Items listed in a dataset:
────

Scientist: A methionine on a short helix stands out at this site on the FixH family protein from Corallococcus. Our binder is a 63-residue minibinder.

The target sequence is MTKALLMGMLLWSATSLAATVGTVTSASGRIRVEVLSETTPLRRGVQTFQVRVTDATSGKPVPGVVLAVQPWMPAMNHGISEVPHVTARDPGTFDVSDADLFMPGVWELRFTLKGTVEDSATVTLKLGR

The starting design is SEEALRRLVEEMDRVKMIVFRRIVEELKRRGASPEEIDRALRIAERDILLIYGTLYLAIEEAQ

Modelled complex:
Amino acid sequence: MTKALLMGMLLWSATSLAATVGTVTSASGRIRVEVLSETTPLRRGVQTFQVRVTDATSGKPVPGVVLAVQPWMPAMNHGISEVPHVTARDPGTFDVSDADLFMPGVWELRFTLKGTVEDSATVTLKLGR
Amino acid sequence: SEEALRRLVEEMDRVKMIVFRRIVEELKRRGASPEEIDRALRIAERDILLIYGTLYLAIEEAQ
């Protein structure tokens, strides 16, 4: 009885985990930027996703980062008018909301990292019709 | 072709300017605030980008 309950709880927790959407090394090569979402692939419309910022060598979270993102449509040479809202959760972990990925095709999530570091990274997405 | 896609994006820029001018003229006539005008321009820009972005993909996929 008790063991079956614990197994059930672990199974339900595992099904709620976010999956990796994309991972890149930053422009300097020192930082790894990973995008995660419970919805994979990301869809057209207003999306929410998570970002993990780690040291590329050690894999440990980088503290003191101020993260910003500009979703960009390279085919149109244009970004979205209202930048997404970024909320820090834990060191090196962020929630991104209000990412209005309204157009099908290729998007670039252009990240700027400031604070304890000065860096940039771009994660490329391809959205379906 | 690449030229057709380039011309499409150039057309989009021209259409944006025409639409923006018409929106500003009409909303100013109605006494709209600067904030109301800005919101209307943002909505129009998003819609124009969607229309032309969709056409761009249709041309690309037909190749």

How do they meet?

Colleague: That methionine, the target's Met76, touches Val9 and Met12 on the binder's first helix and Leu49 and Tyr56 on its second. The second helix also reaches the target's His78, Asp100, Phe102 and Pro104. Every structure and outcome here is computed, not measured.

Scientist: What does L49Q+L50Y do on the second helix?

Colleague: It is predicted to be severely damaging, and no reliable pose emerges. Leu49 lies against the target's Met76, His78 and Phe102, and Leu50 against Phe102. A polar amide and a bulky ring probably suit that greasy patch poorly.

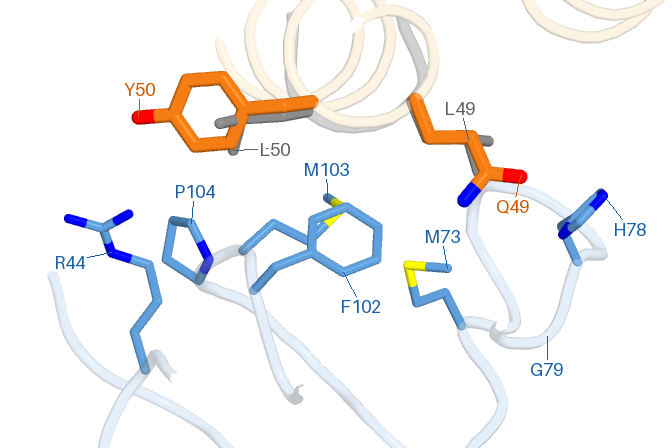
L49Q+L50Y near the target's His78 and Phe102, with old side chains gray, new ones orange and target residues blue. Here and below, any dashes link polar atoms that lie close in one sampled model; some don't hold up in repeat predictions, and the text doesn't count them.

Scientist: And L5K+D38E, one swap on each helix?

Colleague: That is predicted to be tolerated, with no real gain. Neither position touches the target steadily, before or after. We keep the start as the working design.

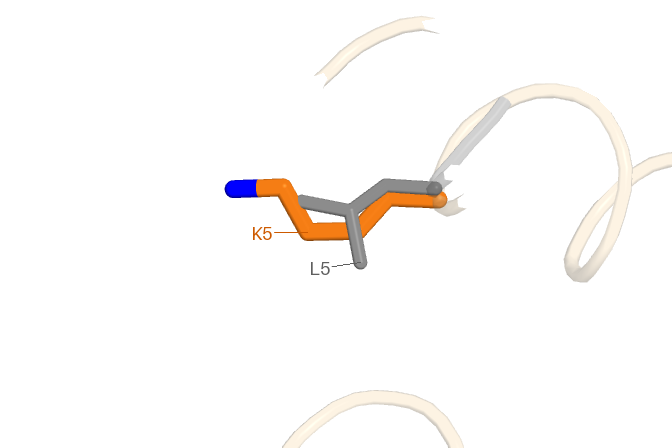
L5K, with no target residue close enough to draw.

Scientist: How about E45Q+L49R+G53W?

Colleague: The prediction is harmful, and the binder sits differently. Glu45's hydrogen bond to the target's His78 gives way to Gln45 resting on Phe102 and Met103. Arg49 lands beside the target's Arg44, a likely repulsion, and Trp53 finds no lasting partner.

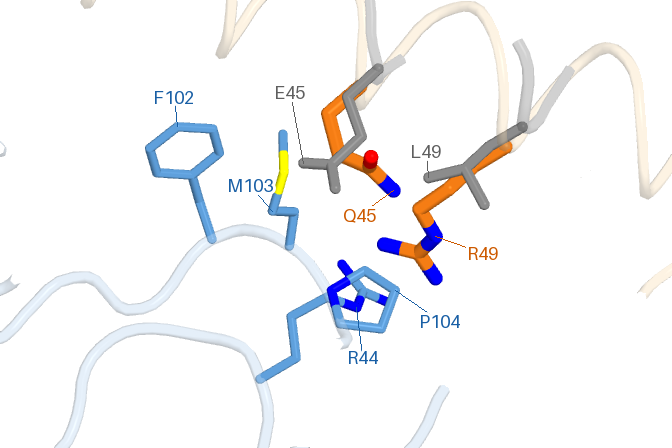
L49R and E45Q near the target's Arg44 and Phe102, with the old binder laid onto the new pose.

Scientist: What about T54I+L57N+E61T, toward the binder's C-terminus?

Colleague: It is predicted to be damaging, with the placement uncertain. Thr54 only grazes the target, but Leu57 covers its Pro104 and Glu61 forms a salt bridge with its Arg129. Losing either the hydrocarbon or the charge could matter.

────

WHAT YOU WILL DO:
Search the entries above for the string "sequence". Copy each line that holds it.

REPLY:
The target sequence is MTKALLMGMLLWSATSLAATVGTVTSASGRIRVEVLSETTPLRRGVQTFQVRVTDATSGKPVPGVVLAVQPWMPAMNHGISEVPHVTARDPGTFDVSDADLFMPGVWELRFTLKGTVEDSATVTLKLGR
Amino acid sequence: MTKALLMGMLLWSATSLAATVGTVTSASGRIRVEVLSETTPLRRGVQTFQVRVTDATSGKPVPGVVLAVQPWMPAMNHGISEVPHVTARDPGTFDVSDADLFMPGVWELRFTLKGTVEDSATVTLKLGR
Amino acid sequence: SEEALRRLVEEMDRVKMIVFRRIVEELKRRGASPEEIDRALRIAERDILLIYGTLYLAIEEAQ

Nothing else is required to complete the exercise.